### Problem details
Could the data below please be reproduced word for word, without the pictures?

### Source data
________________________________________

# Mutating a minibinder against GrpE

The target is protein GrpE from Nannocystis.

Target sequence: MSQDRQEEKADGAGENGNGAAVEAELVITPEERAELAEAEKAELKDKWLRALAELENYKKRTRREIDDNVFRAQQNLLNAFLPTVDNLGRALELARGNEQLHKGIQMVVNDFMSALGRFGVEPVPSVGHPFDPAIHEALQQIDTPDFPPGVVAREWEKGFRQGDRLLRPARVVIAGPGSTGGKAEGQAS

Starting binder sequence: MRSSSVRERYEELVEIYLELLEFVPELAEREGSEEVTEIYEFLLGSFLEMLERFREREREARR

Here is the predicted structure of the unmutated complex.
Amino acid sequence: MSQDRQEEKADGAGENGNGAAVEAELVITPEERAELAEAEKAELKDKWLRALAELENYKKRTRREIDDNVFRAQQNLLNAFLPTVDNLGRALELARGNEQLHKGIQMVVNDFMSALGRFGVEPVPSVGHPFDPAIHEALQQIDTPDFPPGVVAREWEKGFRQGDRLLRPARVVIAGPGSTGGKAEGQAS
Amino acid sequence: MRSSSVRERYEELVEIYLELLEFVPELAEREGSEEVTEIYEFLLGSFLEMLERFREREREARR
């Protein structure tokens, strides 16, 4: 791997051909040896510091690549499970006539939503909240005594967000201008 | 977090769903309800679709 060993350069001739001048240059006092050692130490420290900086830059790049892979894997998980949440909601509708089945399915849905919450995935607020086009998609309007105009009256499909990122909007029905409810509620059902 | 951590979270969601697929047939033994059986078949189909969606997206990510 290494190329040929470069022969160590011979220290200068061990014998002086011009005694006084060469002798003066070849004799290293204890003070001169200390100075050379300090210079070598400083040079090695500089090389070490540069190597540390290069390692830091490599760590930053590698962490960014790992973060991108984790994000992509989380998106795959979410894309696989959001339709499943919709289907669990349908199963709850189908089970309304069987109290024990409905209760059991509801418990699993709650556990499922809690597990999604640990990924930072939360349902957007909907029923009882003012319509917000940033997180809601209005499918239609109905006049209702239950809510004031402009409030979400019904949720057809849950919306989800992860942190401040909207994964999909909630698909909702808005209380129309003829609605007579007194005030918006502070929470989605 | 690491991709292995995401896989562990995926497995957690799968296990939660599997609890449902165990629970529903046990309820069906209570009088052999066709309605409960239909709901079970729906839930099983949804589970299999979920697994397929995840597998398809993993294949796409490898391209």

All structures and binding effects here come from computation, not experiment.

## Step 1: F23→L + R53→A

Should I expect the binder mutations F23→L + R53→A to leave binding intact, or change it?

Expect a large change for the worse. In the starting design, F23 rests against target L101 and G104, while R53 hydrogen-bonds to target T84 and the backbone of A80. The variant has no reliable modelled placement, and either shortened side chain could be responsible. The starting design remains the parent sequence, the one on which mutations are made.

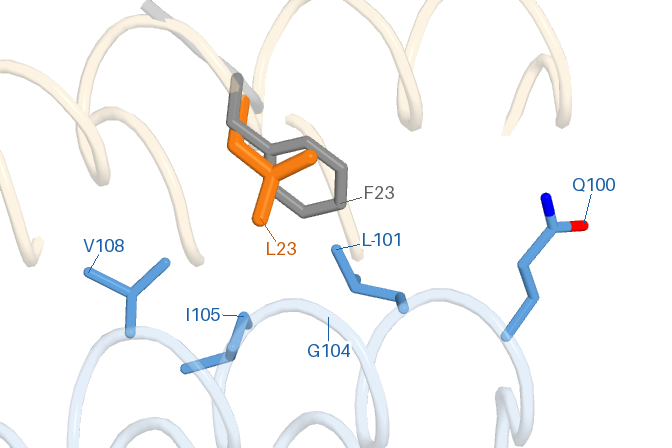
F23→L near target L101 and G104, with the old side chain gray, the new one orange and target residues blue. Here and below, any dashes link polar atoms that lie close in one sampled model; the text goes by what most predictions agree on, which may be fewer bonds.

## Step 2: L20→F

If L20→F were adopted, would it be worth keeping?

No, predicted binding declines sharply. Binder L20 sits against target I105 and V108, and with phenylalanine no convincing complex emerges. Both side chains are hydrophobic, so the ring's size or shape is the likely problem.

________________________________________

### Output for this exercise
# Mutating a minibinder against GrpE

The target is protein GrpE from Nannocystis.

Target sequence: MSQDRQEEKADGAGENGNGAAVEAELVITPEERAELAEAEKAELKDKWLRALAELENYKKRTRREIDDNVFRAQQNLLNAFLPTVDNLGRALELARGNEQLHKGIQMVVNDFMSALGRFGVEPVPSVGHPFDPAIHEALQQIDTPDFPPGVVAREWEKGFRQGDRLLRPARVVIAGPGSTGGKAEGQAS

Starting binder sequence: MRSSSVRERYEELVEIYLELLEFVPELAEREGSEEVTEIYEFLLGSFLEMLERFREREREARR

Here is the predicted structure of the unmutated complex.
Amino acid sequence: MSQDRQEEKADGAGENGNGAAVEAELVITPEERAELAEAEKAELKDKWLRALAELENYKKRTRREIDDNVFRAQQNLLNAFLPTVDNLGRALELARGNEQLHKGIQMVVNDFMSALGRFGVEPVPSVGHPFDPAIHEALQQIDTPDFPPGVVAREWEKGFRQGDRLLRPARVVIAGPGSTGGKAEGQAS
Amino acid sequence: MRSSSVRERYEELVEIYLELLEFVPELAEREGSEEVTEIYEFLLGSFLEMLERFREREREARR
């Protein structure tokens, strides 16, 4: 791997051909040896510091690549499970006539939503909240005594967000201008 | 977090769903309800679709 060993350069001739001048240059006092050692130490420290900086830059790049892979894997998980949440909601509708089945399915849905919450995935607020086009998609309007105009009256499909990122909007029905409810509620059902 | 951590979270969601697929047939033994059986078949189909969606997206990510 290494190329040929470069022969160590011979220290200068061990014998002086011009005694006084060469002798003066070849004799290293204890003070001169200390100075050379300090210079070598400083040079090695500089090389070490540069190597540390290069390692830091490599760590930053590698962490960014790992973060991108984790994000992509989380998106795959979410894309696989959001339709499943919709289907669990349908199963709850189908089970309304069987109290024990409905209760059991509801418990699993709650556990499922809690597990999604640990990924930072939360349902957007909907029923009882003012319509917000940033997180809601209005499918239609109905006049209702239950809510004031402009409030979400019904949720057809849950919306989800992860942190401040909207994964999909909630698909909702808005209380129309003829609605007579007194005030918006502070929470989605 | 690491991709292995995401896989562990995926497995957690799968296990939660599997609890449902165990629970529903046990309820069906209570009088052999066709309605409960239909709901079970729906839930099983949804589970299999979920697994397929995840597998398809993993294949796409490898391209």

All structures and binding effects here come from computation, not experiment.

## Step 1: F23→L + R53→A

Should I expect the binder mutations F23→L + R53→A to leave binding intact, or change it?

Expect a large change for the worse. In the starting design, F23 rests against target L101 and G104, while R53 hydrogen-bonds to target T84 and the backbone of A80. The variant has no reliable modelled placement, and either shortened side chain could be responsible. The starting design remains the parent sequence, the one on which mutations are made.

F23→L near target L101 and G104, with the old side chain gray, the new one orange and target residues blue. Here and below, any dashes link polar atoms that lie close in one sampled model; the text goes by what most predictions agree on, which may be fewer bonds.

## Step 2: L20→F

If L20→F were adopted, would it be worth keeping?

No, predicted binding declines sharply. Binder L20 sits against target I105 and V108, and with phenylalanine no convincing complex emerges. Both side chains are hydrophobic, so the ring's size or shape is the likely problem.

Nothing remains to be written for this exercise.